With one limb she pulled the door shut, then crawled up along the surface of the wall to the roof of the abattoir. There, she could read the world in a different manner, decipher these gentle vibrations of activity. The city always appeared thronging to her in this form, but some way in the distance she could sense something so alluring, so delicious, so essential that she could not prevent herself from scuttling as quickly as she could across the deserted nightscape.
*
Jeryd watched in slack-jawed awe as hundreds of tiny spiders bled from the city's architecture.
Out of habit he felt the need to jump on something to avoid them, but there was no way of escape up here. And this time… he felt no fear.
Black streams of arachnids centred on the Grey Hairs' relic, countless trickles and trails of tiny legs and bulbous torsos. As he gazed across the nearby rooftops he could see their massed progress gliding across the slick slate-crowned buildings, and they were coming from all directions. By now Jeryd had retreated well out of the way for fear of being smothered by them, but he did not feel anything like as petrified as he used to be.
Jeryd's nerves jittered from simply being present in this intensely surreal scene, from being surrounded by what seemed like all of the spiders in the Boreal Archipelago.

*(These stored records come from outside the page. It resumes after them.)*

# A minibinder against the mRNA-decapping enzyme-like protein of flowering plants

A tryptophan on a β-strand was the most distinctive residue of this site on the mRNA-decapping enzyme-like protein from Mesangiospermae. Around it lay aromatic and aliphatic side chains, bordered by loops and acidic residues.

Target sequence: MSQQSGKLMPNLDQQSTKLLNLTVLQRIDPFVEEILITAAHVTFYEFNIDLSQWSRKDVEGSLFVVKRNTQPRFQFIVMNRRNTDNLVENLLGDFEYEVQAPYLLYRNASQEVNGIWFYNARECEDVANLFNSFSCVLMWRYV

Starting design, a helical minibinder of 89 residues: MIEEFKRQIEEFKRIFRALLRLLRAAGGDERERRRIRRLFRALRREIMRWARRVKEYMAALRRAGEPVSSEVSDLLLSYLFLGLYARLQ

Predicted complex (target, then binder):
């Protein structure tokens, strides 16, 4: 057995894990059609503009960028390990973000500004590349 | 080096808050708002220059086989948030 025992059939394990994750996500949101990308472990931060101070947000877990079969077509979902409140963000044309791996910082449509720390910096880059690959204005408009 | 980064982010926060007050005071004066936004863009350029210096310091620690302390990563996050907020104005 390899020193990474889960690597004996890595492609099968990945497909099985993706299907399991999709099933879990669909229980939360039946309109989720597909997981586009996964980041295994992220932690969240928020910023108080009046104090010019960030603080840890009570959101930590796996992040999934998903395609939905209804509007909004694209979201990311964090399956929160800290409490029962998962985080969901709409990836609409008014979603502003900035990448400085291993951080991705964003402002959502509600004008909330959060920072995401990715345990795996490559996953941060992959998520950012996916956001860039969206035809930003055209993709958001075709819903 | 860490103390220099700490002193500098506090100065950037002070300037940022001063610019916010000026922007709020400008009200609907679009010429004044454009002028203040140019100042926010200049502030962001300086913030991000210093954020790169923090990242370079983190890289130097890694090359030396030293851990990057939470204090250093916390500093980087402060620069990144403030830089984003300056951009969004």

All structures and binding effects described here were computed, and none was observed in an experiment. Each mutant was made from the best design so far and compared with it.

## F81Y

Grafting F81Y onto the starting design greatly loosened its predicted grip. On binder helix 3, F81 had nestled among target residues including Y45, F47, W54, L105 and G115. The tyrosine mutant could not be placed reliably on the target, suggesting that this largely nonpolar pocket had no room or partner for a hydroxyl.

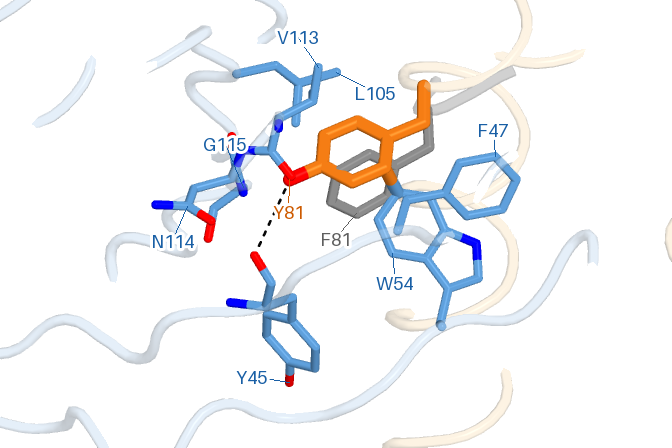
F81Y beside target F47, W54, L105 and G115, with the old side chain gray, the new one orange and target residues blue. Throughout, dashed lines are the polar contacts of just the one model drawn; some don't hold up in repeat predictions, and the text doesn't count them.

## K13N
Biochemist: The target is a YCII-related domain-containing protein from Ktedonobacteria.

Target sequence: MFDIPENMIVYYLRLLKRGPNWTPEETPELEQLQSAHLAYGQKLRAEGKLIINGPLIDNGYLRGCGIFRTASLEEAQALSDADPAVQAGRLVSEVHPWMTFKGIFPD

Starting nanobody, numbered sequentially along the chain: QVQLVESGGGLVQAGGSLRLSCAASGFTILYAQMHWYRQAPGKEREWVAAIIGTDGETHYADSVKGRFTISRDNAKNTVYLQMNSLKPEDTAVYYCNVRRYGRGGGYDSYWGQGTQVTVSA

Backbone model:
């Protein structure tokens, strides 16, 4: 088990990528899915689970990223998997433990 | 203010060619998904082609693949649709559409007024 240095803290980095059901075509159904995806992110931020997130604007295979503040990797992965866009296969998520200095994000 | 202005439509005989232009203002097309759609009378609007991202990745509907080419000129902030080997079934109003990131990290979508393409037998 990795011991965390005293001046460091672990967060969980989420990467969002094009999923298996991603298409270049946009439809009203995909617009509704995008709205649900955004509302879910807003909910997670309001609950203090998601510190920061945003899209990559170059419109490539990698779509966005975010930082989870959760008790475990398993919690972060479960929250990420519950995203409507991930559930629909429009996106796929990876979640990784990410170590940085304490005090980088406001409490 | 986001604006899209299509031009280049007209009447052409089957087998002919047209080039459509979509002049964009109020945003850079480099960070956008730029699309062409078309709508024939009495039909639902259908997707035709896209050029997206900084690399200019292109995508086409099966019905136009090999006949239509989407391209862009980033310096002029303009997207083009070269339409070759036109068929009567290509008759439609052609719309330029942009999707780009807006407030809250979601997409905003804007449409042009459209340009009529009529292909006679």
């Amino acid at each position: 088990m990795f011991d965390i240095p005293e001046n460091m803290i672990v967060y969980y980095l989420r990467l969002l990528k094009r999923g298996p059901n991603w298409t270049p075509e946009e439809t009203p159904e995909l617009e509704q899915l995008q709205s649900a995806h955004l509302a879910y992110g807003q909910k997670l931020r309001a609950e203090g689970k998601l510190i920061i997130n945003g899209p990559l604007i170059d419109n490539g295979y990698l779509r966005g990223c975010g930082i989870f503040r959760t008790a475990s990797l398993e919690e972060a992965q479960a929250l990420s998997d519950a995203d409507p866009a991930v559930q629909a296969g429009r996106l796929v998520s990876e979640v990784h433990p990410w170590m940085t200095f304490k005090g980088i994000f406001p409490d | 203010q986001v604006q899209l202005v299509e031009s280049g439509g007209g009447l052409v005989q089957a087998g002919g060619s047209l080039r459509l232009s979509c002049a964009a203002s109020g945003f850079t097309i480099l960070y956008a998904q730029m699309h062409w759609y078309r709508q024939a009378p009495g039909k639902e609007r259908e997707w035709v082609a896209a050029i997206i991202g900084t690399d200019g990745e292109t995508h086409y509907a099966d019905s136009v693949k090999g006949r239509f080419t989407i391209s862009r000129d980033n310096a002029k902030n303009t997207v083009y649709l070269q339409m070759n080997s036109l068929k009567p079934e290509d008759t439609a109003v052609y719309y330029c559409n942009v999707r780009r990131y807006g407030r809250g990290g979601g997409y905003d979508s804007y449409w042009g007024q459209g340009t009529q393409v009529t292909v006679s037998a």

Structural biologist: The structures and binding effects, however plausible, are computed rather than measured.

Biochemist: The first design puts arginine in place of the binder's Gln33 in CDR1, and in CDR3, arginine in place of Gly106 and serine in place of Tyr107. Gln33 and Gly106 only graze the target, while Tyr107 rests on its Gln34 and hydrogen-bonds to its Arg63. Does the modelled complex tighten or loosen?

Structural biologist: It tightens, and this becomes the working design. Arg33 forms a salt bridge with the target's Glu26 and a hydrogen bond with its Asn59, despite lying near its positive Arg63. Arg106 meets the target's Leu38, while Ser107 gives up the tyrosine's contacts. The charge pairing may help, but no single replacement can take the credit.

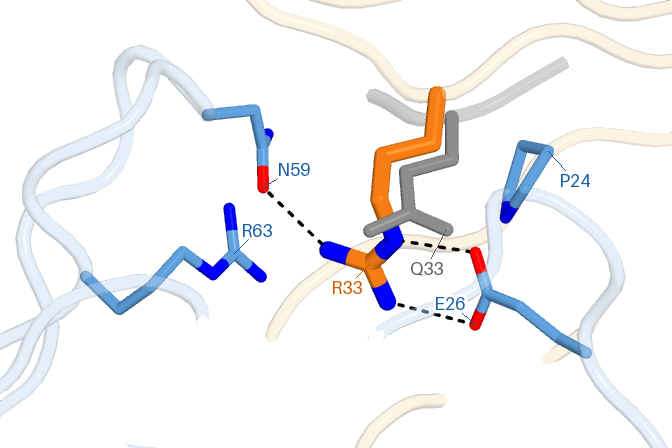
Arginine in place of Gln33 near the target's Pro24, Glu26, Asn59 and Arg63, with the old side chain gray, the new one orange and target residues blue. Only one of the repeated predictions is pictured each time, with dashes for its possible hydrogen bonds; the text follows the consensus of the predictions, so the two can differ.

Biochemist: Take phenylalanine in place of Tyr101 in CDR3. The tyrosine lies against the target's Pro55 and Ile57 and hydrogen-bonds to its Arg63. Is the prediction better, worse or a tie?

Creatures that normally inhabited the dead regions of the city were gathering in one place – but he did not tremble, and felt only a fraction of that familiar tightness in his heart. All the time, though, he kept a lookout for the one monster, stealing glances between the buildings and wherever the moonlight failed to penetrate.
He untucked a blade from his boot and clutched it uncertainly; of what possible use could it be against this immense arachnid abomination? The Grey Hairs, by contrast, seemed thoroughly relaxed, as they slouched about in casual postures. Bellis turned to focus on him now and then with her hands resting on her hips. Jeryd simply nodded the answer for her unspoken question, Are you all right?